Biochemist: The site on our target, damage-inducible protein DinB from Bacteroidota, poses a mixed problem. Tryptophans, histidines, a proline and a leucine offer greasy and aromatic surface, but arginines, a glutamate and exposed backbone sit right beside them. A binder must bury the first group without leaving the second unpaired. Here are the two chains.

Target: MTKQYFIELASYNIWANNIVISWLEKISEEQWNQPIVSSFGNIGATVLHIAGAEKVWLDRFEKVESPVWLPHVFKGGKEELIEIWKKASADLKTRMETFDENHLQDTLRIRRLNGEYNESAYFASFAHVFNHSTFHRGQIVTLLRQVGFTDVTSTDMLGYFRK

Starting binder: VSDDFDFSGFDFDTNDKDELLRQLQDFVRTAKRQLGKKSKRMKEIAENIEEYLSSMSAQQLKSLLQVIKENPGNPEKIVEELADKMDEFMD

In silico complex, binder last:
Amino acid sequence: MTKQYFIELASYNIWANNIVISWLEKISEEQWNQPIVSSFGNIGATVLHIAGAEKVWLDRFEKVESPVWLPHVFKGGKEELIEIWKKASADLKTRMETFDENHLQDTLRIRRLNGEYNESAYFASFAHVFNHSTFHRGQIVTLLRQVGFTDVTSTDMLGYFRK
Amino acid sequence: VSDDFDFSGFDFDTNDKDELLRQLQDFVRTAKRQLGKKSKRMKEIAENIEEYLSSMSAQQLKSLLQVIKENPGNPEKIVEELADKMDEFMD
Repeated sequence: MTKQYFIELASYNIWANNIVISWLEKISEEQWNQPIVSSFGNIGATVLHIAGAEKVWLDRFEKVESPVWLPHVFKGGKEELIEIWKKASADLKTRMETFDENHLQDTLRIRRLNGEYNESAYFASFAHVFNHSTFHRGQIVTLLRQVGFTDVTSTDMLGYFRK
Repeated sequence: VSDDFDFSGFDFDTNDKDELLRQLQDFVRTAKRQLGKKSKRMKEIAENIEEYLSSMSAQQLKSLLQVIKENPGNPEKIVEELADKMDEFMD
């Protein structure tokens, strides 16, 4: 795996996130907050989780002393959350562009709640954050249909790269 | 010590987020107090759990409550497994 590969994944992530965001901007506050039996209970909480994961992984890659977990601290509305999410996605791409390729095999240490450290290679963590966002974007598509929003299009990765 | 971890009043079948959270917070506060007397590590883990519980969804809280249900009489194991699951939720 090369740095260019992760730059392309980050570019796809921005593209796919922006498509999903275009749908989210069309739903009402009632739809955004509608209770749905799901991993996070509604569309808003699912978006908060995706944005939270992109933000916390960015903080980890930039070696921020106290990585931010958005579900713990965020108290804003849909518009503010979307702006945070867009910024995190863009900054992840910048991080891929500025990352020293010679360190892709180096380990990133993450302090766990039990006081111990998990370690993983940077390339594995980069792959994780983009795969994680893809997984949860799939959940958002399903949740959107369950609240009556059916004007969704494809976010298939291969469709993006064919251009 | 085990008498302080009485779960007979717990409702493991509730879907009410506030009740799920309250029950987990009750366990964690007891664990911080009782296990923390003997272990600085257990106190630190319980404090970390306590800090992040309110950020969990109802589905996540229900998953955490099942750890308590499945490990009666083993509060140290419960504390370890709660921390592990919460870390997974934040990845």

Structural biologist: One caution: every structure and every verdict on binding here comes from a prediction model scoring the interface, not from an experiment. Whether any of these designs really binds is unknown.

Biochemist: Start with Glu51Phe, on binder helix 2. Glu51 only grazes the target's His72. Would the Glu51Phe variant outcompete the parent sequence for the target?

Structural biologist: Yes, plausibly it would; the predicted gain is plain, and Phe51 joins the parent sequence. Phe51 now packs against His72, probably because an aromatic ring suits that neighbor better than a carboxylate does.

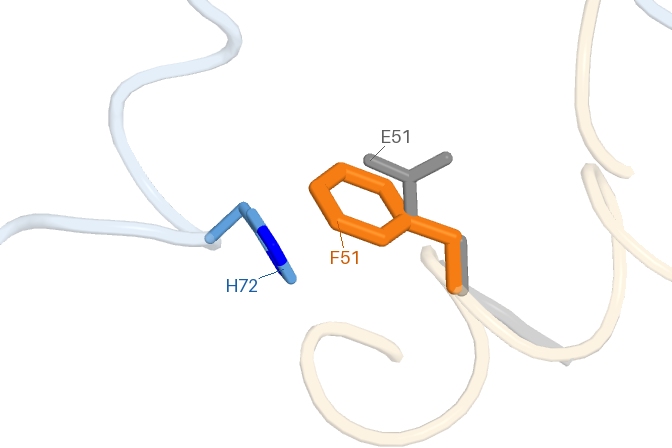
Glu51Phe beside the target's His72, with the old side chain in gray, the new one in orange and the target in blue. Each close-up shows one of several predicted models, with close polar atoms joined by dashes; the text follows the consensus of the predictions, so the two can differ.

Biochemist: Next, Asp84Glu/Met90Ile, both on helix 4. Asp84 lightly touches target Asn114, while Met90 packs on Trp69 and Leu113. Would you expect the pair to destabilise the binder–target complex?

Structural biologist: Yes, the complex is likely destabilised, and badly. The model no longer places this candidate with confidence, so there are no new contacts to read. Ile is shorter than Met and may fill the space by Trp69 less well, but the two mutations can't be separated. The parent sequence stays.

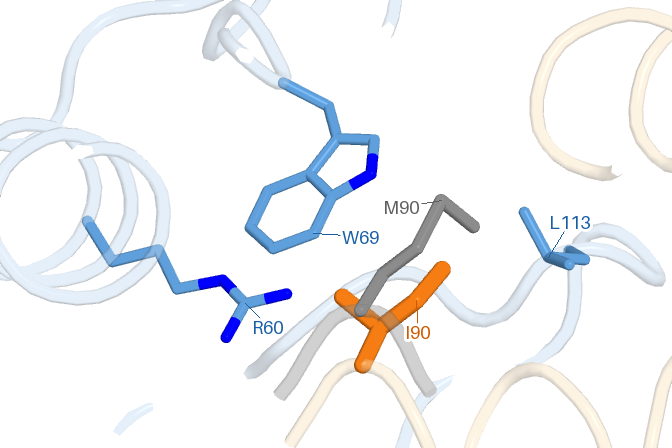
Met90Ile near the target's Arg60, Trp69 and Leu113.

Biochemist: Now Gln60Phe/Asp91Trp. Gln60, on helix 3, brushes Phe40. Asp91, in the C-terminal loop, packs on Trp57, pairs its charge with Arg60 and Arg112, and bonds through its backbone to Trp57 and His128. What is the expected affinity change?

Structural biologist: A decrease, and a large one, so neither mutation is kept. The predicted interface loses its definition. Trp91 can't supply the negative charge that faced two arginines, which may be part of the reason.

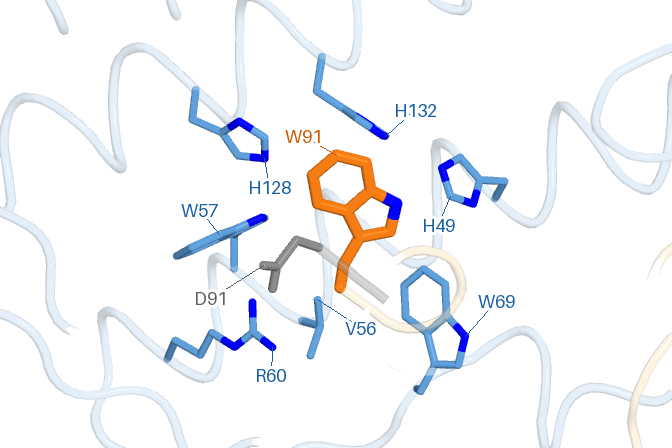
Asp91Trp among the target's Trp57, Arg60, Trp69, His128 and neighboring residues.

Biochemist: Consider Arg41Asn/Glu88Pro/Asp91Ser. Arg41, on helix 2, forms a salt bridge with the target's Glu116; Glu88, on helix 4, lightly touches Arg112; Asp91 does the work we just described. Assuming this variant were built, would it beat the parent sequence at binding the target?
--- --- ---
Description of the task: Without including any picture, write out the material above verbatim.

Result of this task:
Biochemist: The site on our target, damage-inducible protein DinB from Bacteroidota, poses a mixed problem. Tryptophans, histidines, a proline and a leucine offer greasy and aromatic surface, but arginines, a glutamate and exposed backbone sit right beside them. A binder must bury the first group without leaving the second unpaired. Here are the two chains.

Target: MTKQYFIELASYNIWANNIVISWLEKISEEQWNQPIVSSFGNIGATVLHIAGAEKVWLDRFEKVESPVWLPHVFKGGKEELIEIWKKASADLKTRMETFDENHLQDTLRIRRLNGEYNESAYFASFAHVFNHSTFHRGQIVTLLRQVGFTDVTSTDMLGYFRK

Starting binder: VSDDFDFSGFDFDTNDKDELLRQLQDFVRTAKRQLGKKSKRMKEIAENIEEYLSSMSAQQLKSLLQVIKENPGNPEKIVEELADKMDEFMD

In silico complex, binder last:
Amino acid sequence: MTKQYFIELASYNIWANNIVISWLEKISEEQWNQPIVSSFGNIGATVLHIAGAEKVWLDRFEKVESPVWLPHVFKGGKEELIEIWKKASADLKTRMETFDENHLQDTLRIRRLNGEYNESAYFASFAHVFNHSTFHRGQIVTLLRQVGFTDVTSTDMLGYFRK
Amino acid sequence: VSDDFDFSGFDFDTNDKDELLRQLQDFVRTAKRQLGKKSKRMKEIAENIEEYLSSMSAQQLKSLLQVIKENPGNPEKIVEELADKMDEFMD
Repeated sequence: MTKQYFIELASYNIWANNIVISWLEKISEEQWNQPIVSSFGNIGATVLHIAGAEKVWLDRFEKVESPVWLPHVFKGGKEELIEIWKKASADLKTRMETFDENHLQDTLRIRRLNGEYNESAYFASFAHVFNHSTFHRGQIVTLLRQVGFTDVTSTDMLGYFRK
Repeated sequence: VSDDFDFSGFDFDTNDKDELLRQLQDFVRTAKRQLGKKSKRMKEIAENIEEYLSSMSAQQLKSLLQVIKENPGNPEKIVEELADKMDEFMD
């Protein structure tokens, strides 16, 4: 795996996130907050989780002393959350562009709640954050249909790269 | 010590987020107090759990409550497994 590969994944992530965001901007506050039996209970909480994961992984890659977990601290509305999410996605791409390729095999240490450290290679963590966002974007598509929003299009990765 | 971890009043079948959270917070506060007397590590883990519980969804809280249900009489194991699951939720 090369740095260019992760730059392309980050570019796809921005593209796919922006498509999903275009749908989210069309739903009402009632739809955004509608209770749905799901991993996070509604569309808003699912978006908060995706944005939270992109933000916390960015903080980890930039070696921020106290990585931010958005579900713990965020108290804003849909518009503010979307702006945070867009910024995190863009900054992840910048991080891929500025990352020293010679360190892709180096380990990133993450302090766990039990006081111990998990370690993983940077390339594995980069792959994780983009795969994680893809997984949860799939959940958002399903949740959107369950609240009556059916004007969704494809976010298939291969469709993006064919251009 | 085990008498302080009485779960007979717990409702493991509730879907009410506030009740799920309250029950987990009750366990964690007891664990911080009782296990923390003997272990600085257990106190630190319980404090970390306590800090992040309110950020969990109802589905996540229900998953955490099942750890308590499945490990009666083993509060140290419960504390370890709660921390592990919460870390997974934040990845």

Structural biologist: One caution: every structure and every verdict on binding here comes from a prediction model scoring the interface, not from an experiment. Whether any of these designs really binds is unknown.

Biochemist: Start with Glu51Phe, on binder helix 2. Glu51 only grazes the target's His72. Would the Glu51Phe variant outcompete the parent sequence for the target?

Structural biologist: Yes, plausibly it would; the predicted gain is plain, and Phe51 joins the parent sequence. Phe51 now packs against His72, probably because an aromatic ring suits that neighbor better than a carboxylate does.

Glu51Phe beside the target's His72, with the old side chain in gray, the new one in orange and the target in blue. Each close-up shows one of several predicted models, with close polar atoms joined by dashes; the text follows the consensus of the predictions, so the two can differ.

Biochemist: Next, Asp84Glu/Met90Ile, both on helix 4. Asp84 lightly touches target Asn114, while Met90 packs on Trp69 and Leu113. Would you expect the pair to destabilise the binder–target complex?

Structural biologist: Yes, the complex is likely destabilised, and badly. The model no longer places this candidate with confidence, so there are no new contacts to read. Ile is shorter than Met and may fill the space by Trp69 less well, but the two mutations can't be separated. The parent sequence stays.

Met90Ile near the target's Arg60, Trp69 and Leu113.

Biochemist: Now Gln60Phe/Asp91Trp. Gln60, on helix 3, brushes Phe40. Asp91, in the C-terminal loop, packs on Trp57, pairs its charge with Arg60 and Arg112, and bonds through its backbone to Trp57 and His128. What is the expected affinity change?

Structural biologist: A decrease, and a large one, so neither mutation is kept. The predicted interface loses its definition. Trp91 can't supply the negative charge that faced two arginines, which may be part of the reason.

Asp91Trp among the target's Trp57, Arg60, Trp69, His128 and neighboring residues.

Biochemist: Consider Arg41Asn/Glu88Pro/Asp91Ser. Arg41, on helix 2, forms a salt bridge with the target's Glu116; Glu88, on helix 4, lightly touches Arg112; Asp91 does the work we just described. Assuming this variant were built, would it beat the parent sequence at binding the target?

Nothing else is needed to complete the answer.